Ce n’est pas la première fois. Vous qui contemplez le printemps de Botticelli et croyez voir Aphrodite dans sa beauté, c’est Perséphone que vous admirez. La renaissance connaissait mieux que nous le pouvoir des symboles. Triste, la dame sait qu’elle fut Coré, la jeune fille, si semblable aux vers de Nerval: «Elle a passé, la jeune fille

Vive et preste comme un oiseau À la main une fleur qui brille, À la bouche un refrain nouveau.» Mais le bonheur passe et fuit. L’idée d’humanisme aussi. Coré devenue Perséphone sait que toutes les grâces de la vie n’y feront rien. Le temps de la jeune fille est compté. Mercure psychopompe prépare déjà le chemin où s’oublieront toutes les danses et les refrains. Celle qui reviendra au printemps sera la reine des morts.

Miroir aux hirondelles

Pourtant ne pleurez pas sur le vol des hirondelles, vous qui rêvez de liberté, continuez à imaginer que vous pourrez aller «vers d’immenses rivages, Vers de grands rochers nus, des grèves, des déserts, Dans l’inconnu muet, ou bien vers d’autres âges, Vers les astres errants qui roulent dans les airs. ».

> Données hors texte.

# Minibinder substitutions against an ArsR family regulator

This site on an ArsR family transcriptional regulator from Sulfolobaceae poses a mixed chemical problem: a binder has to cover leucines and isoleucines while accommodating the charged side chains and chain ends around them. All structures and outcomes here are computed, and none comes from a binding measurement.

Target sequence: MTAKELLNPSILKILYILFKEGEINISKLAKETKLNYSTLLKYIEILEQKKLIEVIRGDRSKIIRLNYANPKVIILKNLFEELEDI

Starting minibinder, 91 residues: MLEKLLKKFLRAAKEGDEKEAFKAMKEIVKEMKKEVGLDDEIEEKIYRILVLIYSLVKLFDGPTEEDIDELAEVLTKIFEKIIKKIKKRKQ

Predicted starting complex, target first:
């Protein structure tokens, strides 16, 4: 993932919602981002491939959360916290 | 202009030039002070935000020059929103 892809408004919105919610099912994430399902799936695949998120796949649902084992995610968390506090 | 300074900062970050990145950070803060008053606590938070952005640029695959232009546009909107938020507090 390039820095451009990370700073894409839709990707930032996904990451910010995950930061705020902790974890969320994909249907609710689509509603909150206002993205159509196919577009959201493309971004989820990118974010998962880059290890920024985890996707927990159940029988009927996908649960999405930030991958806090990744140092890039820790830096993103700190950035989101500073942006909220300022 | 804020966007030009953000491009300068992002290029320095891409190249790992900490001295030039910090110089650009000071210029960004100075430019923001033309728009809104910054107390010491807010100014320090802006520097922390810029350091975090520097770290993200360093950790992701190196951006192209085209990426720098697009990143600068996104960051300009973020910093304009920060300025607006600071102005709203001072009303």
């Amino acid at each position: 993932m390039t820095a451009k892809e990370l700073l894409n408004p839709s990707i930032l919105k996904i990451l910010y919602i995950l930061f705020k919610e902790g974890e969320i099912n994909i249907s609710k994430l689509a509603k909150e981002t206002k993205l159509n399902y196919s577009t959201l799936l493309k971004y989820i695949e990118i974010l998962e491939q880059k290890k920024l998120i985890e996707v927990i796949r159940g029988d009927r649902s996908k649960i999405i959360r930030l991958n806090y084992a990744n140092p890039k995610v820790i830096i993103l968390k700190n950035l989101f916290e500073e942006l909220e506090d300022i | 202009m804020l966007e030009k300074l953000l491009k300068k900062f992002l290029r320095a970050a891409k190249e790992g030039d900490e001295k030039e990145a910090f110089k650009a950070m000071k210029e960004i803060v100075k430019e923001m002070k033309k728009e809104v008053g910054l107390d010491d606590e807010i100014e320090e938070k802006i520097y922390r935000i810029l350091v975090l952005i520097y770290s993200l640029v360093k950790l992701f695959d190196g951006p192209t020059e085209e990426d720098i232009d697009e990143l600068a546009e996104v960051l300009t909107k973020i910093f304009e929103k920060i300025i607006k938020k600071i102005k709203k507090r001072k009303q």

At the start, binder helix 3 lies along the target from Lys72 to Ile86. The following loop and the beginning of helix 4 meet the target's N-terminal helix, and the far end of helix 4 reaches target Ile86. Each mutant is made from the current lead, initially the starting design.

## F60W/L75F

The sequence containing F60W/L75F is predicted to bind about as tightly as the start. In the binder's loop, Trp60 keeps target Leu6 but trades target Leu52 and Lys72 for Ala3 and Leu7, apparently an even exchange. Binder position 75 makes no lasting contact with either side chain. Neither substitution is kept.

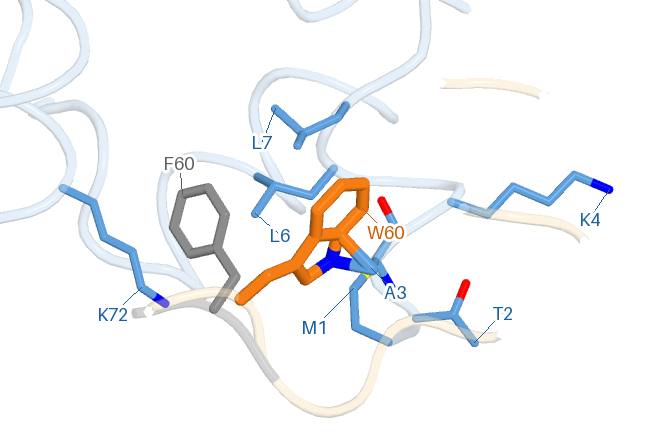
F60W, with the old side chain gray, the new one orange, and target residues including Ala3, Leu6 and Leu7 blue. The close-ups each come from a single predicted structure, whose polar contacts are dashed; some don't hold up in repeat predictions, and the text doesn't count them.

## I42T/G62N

La réalité d’un jour n’est pas une fin en soi. La vie est un éternel mouvement, associez le vouloir et le rêve et vous pourrez l’infléchir, l’agrandir, penser autrement, agir résolument et aller vers la liberté d’être. Ne laissez pas l’obscurité gagner votre regard, continuez à penser avec prudence ce qui vous évitera l’intolérance mais ne croyez pas au concept « Impossible ». Au contraire!

Postulez le possible pour chacune de vos aspirations, ne la jugez pas irréaliste avant de l’avoir réalisée, car la réalité a plus à offrir que l’idée qu’on s’en fait. Il n’y a de grandes actions qu’avec l’inspiration qui les fait naître et ceux qui rêvent petit agissent de même. Ayez les yeux pleins d’hirondelles, mais ne vous laissez pas leurrer par des miroirs aux alouettes et le printemps vous donnera « l’air et la liberté ».

Car le printemps est un menteur qui dit toujours la vérité : l’espoir, sans cesse, refleurira.